Task prompt »
Copy all the entries word for word, but omit the pictures.

Available records »
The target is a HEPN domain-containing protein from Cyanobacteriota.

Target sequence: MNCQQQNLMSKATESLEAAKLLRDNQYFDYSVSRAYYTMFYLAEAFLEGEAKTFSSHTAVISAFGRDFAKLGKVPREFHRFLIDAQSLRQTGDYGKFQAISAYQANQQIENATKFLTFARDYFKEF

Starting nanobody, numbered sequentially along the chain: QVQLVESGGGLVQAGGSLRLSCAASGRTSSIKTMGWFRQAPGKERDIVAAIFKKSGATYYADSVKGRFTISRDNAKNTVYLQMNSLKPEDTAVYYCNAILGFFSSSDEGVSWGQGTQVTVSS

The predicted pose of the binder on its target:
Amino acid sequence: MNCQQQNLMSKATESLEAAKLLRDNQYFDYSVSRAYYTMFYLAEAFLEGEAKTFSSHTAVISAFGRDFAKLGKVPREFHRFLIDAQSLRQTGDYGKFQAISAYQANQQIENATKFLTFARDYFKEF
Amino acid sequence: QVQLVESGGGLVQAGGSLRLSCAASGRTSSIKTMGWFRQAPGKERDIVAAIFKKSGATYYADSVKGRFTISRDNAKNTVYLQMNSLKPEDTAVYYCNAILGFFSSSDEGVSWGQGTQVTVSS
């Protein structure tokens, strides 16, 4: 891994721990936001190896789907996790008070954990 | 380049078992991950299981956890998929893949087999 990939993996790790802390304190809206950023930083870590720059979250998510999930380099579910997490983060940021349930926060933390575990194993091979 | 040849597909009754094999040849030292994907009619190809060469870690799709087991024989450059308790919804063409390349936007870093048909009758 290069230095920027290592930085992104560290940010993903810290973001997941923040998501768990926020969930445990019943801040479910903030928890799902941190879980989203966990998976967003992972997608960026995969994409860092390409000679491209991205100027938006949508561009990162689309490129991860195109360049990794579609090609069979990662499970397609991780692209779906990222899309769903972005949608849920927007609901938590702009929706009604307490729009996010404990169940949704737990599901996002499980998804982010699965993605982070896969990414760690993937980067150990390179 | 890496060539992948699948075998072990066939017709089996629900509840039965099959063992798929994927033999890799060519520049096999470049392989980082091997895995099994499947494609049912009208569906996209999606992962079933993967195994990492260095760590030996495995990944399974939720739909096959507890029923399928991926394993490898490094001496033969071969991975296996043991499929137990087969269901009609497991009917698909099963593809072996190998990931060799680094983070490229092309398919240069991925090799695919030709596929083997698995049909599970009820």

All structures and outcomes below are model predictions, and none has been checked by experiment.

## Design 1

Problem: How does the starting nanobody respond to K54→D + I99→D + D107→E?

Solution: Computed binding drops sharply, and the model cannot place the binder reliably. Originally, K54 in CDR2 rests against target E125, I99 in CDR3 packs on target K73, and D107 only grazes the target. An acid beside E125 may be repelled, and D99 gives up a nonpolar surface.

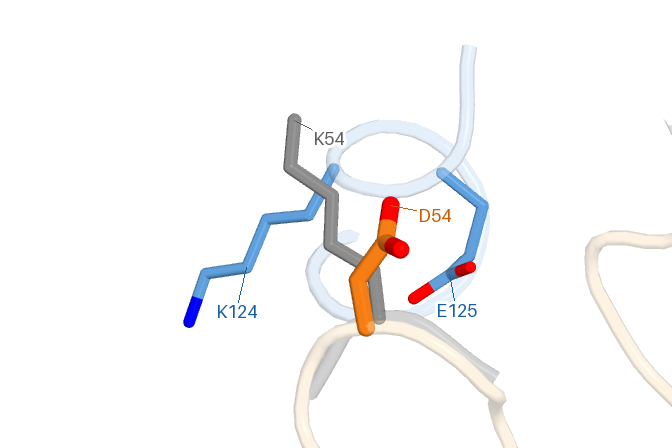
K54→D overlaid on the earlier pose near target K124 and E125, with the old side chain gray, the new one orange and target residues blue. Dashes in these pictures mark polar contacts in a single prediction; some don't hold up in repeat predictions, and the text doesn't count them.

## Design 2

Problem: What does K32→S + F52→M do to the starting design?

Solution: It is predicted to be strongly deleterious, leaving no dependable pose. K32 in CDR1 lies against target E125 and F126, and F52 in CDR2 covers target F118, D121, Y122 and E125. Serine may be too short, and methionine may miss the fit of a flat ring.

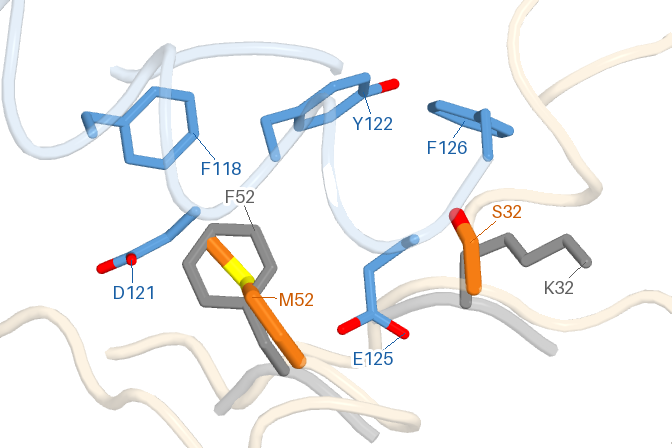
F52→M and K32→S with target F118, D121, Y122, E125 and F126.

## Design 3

Result of the exercise »
The target is a HEPN domain-containing protein from Cyanobacteriota.

Target sequence: MNCQQQNLMSKATESLEAAKLLRDNQYFDYSVSRAYYTMFYLAEAFLEGEAKTFSSHTAVISAFGRDFAKLGKVPREFHRFLIDAQSLRQTGDYGKFQAISAYQANQQIENATKFLTFARDYFKEF

Starting nanobody, numbered sequentially along the chain: QVQLVESGGGLVQAGGSLRLSCAASGRTSSIKTMGWFRQAPGKERDIVAAIFKKSGATYYADSVKGRFTISRDNAKNTVYLQMNSLKPEDTAVYYCNAILGFFSSSDEGVSWGQGTQVTVSS

The predicted pose of the binder on its target:
Amino acid sequence: MNCQQQNLMSKATESLEAAKLLRDNQYFDYSVSRAYYTMFYLAEAFLEGEAKTFSSHTAVISAFGRDFAKLGKVPREFHRFLIDAQSLRQTGDYGKFQAISAYQANQQIENATKFLTFARDYFKEF
Amino acid sequence: QVQLVESGGGLVQAGGSLRLSCAASGRTSSIKTMGWFRQAPGKERDIVAAIFKKSGATYYADSVKGRFTISRDNAKNTVYLQMNSLKPEDTAVYYCNAILGFFSSSDEGVSWGQGTQVTVSS
């Protein structure tokens, strides 16, 4: 891994721990936001190896789907996790008070954990 | 380049078992991950299981956890998929893949087999 990939993996790790802390304190809206950023930083870590720059979250998510999930380099579910997490983060940021349930926060933390575990194993091979 | 040849597909009754094999040849030292994907009619190809060469870690799709087991024989450059308790919804063409390349936007870093048909009758 290069230095920027290592930085992104560290940010993903810290973001997941923040998501768990926020969930445990019943801040479910903030928890799902941190879980989203966990998976967003992972997608960026995969994409860092390409000679491209991205100027938006949508561009990162689309490129991860195109360049990794579609090609069979990662499970397609991780692209779906990222899309769903972005949608849920927007609901938590702009929706009604307490729009996010404990169940949704737990599901996002499980998804982010699965993605982070896969990414760690993937980067150990390179 | 890496060539992948699948075998072990066939017709089996629900509840039965099959063992798929994927033999890799060519520049096999470049392989980082091997895995099994499947494609049912009208569906996209999606992962079933993967195994990492260095760590030996495995990944399974939720739909096959507890029923399928991926394993490898490094001496033969071969991975296996043991499929137990087969269901009609497991009917698909099963593809072996190998990931060799680094983070490229092309398919240069991925090799695919030709596929083997698995049909599970009820």

All structures and outcomes below are model predictions, and none has been checked by experiment.

## Design 1

Problem: How does the starting nanobody respond to K54→D + I99→D + D107→E?

Solution: Computed binding drops sharply, and the model cannot place the binder reliably. Originally, K54 in CDR2 rests against target E125, I99 in CDR3 packs on target K73, and D107 only grazes the target. An acid beside E125 may be repelled, and D99 gives up a nonpolar surface.

K54→D overlaid on the earlier pose near target K124 and E125, with the old side chain gray, the new one orange and target residues blue. Dashes in these pictures mark polar contacts in a single prediction; some don't hold up in repeat predictions, and the text doesn't count them.

## Design 2

Problem: What does K32→S + F52→M do to the starting design?

Solution: It is predicted to be strongly deleterious, leaving no dependable pose. K32 in CDR1 lies against target E125 and F126, and F52 in CDR2 covers target F118, D121, Y122 and E125. Serine may be too short, and methionine may miss the fit of a flat ring.

F52→M and K32→S with target F118, D121, Y122, E125 and F126.

## Design 3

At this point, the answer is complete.